Like Promise, Stream is also the keystone of Node.js applications. Creating Stream and consuming Stream is really important in many scenarios, like SSR and large data processing apps.

Extendable CLI API

Rush stack is trying to integrate with NAPI-RS, and we want to adopt more integration solutions like Turoborepo, Nx in the future: microsoft/rushstack#3961.
We need to split things in CLI into an independent package to provide the same ability as in @napi-rs/cli.

Documents and articles

As developers discover that Rust can do many things that Node.js can't easily do, and that users don't have to deal with node-gyp as often as they do with C/C++ projects, more and more Node.js developers are experimenting with introducing Rust and NAPI-RS into their projects.
While NAPI-RS greatly reduces the mental burden of writing Rust and Node.js APIs, JavaScript is ultimately very different from Rust at the language level. We should definitely provide such materials: Adam Wathan's twitter

Enhace Publishing Strategy

This is not something that can be done in the 3.0 release, it requires a lot of projects in the community to work together.
In this part, we mainly need to help npm/rfcs#519 to land as soon as possible

Debug symbols

Native addon may crash during run time. When publishing to npm, the binary usually does not contain debug symbols in order to reduce the size of the installation. This makes it difficult to identify the issue when a crash occurs.
We should provide a solution to upload the separated debug symbols automatically and download them on demand.
Developers can use napi debug-symbols download PACKAGE_NAME and let the crash happen again, then they will get the correct stack trace and report it to package maintainers.

[yisibl]

Yes, I need symbols! In order to debug resvg-js in the server, I had to disabled strip and then build a new binary.

[timfish]

then they will get the correct stack trace

Unless you attach a debugger, wont you only get stack traces for Rust panics?

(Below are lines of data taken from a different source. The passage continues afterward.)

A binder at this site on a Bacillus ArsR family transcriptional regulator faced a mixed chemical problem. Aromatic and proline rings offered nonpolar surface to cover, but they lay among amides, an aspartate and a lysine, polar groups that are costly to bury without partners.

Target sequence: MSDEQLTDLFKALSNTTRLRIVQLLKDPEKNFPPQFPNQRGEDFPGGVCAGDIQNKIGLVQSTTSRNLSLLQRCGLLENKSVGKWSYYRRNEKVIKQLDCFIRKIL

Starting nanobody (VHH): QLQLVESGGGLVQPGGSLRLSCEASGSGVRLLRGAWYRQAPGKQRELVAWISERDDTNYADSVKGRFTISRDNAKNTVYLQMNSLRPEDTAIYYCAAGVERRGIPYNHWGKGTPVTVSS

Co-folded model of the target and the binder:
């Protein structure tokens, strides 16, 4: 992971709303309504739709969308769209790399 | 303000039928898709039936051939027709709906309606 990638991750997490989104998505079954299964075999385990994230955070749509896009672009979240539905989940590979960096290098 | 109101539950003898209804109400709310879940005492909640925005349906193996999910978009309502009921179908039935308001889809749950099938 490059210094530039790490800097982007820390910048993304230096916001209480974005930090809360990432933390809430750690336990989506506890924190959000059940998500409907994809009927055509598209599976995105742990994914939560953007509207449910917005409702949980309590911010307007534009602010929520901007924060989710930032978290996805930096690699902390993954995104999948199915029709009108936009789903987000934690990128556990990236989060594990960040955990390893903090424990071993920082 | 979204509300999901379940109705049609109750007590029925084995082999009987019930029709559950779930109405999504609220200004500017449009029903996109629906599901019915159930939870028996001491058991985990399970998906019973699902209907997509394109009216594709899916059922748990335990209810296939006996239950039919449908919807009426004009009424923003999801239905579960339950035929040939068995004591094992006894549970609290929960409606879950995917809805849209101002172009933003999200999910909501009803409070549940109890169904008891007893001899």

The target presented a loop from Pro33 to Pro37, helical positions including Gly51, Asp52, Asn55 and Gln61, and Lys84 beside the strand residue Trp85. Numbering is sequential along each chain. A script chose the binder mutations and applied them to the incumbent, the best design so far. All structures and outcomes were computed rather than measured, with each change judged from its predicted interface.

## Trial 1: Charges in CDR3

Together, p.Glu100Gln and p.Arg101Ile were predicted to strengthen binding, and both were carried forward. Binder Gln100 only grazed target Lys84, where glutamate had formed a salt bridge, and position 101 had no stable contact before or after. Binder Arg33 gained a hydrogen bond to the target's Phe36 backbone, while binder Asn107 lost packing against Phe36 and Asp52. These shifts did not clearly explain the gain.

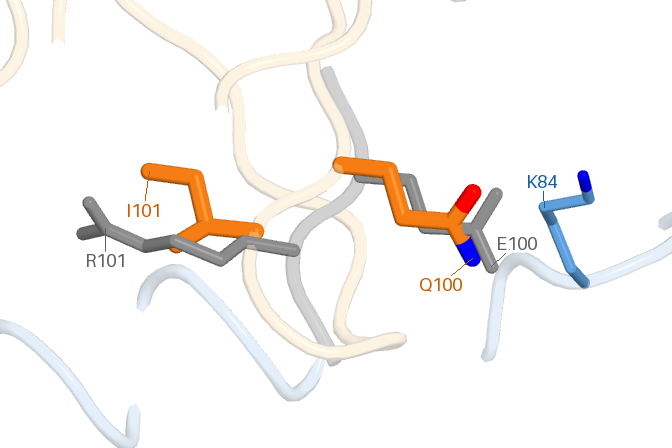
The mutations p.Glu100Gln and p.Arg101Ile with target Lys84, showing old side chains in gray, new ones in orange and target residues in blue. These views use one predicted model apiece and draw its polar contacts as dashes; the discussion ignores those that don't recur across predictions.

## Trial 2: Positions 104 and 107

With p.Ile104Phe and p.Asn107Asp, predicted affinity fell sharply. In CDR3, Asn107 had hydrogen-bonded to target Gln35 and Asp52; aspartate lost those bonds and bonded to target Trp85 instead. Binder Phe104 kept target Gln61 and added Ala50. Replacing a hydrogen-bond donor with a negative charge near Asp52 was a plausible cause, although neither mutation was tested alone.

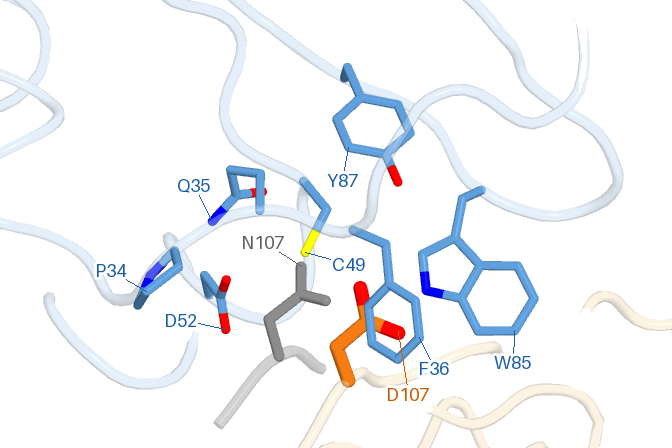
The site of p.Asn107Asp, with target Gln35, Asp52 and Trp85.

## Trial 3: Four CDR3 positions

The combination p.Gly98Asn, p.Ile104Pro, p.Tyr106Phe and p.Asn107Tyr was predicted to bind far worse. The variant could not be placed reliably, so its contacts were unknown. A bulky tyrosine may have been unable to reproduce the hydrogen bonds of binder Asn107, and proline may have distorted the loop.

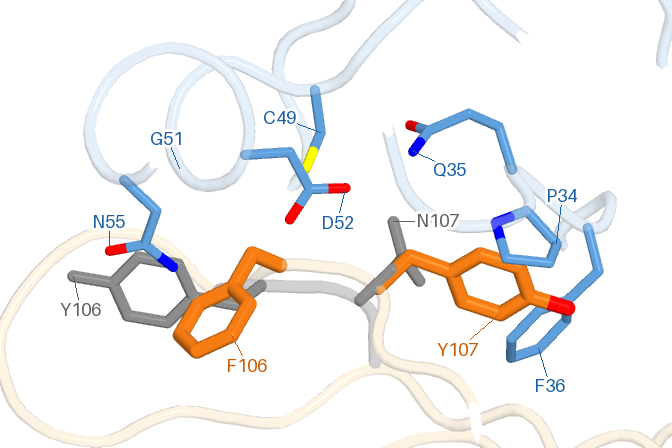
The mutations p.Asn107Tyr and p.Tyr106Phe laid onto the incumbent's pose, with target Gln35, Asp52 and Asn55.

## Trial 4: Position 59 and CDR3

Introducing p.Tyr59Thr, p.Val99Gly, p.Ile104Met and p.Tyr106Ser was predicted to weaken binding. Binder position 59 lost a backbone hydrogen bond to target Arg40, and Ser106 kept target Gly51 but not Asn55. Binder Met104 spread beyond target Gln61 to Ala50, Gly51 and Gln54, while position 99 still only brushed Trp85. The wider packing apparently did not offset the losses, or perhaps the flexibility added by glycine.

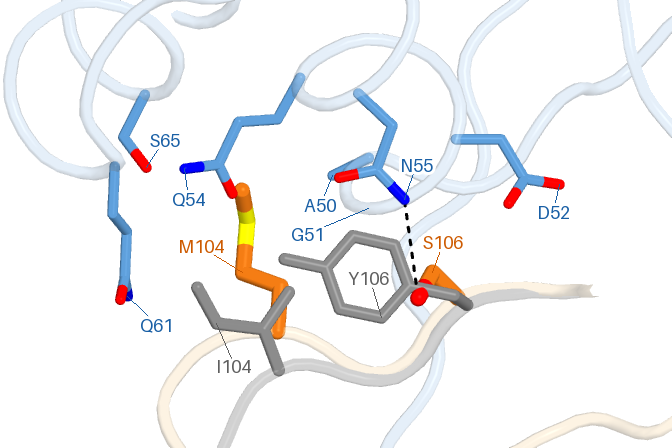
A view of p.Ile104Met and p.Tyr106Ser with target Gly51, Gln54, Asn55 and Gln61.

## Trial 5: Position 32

I've used the crash-handler, minidumper and minidump-processor crates to get stack traces for crashes from unsafe code and non-Rust dependencies.

[djd0723]

Documents and articles

As developers discover that Rust can do many things that Node.js can't easily do, and that users don't have to deal with node-gyp as often as they do with C/C++ projects, more and more Node.js developers are experimenting with introducing Rust and NAPI-RS into their projects. While NAPI-RS greatly reduces the mental burden of writing Rust and Node.js APIs, JavaScript is ultimately very different from Rust at the language level. We should definitely provide such materials: Adam Wathan's twitter

Writing out some regular JavaScript code and then asking ChatGPT to rewrite it into a different programming language has quickly become my preferred way of getting started learning a new language.

[andymac4182]

I am using the 3.0 release to write a new tool. I am curious if there is a list of tasks to complete 3.0 and get it released? I would prefer to not depend on a pre-release when I release my tool.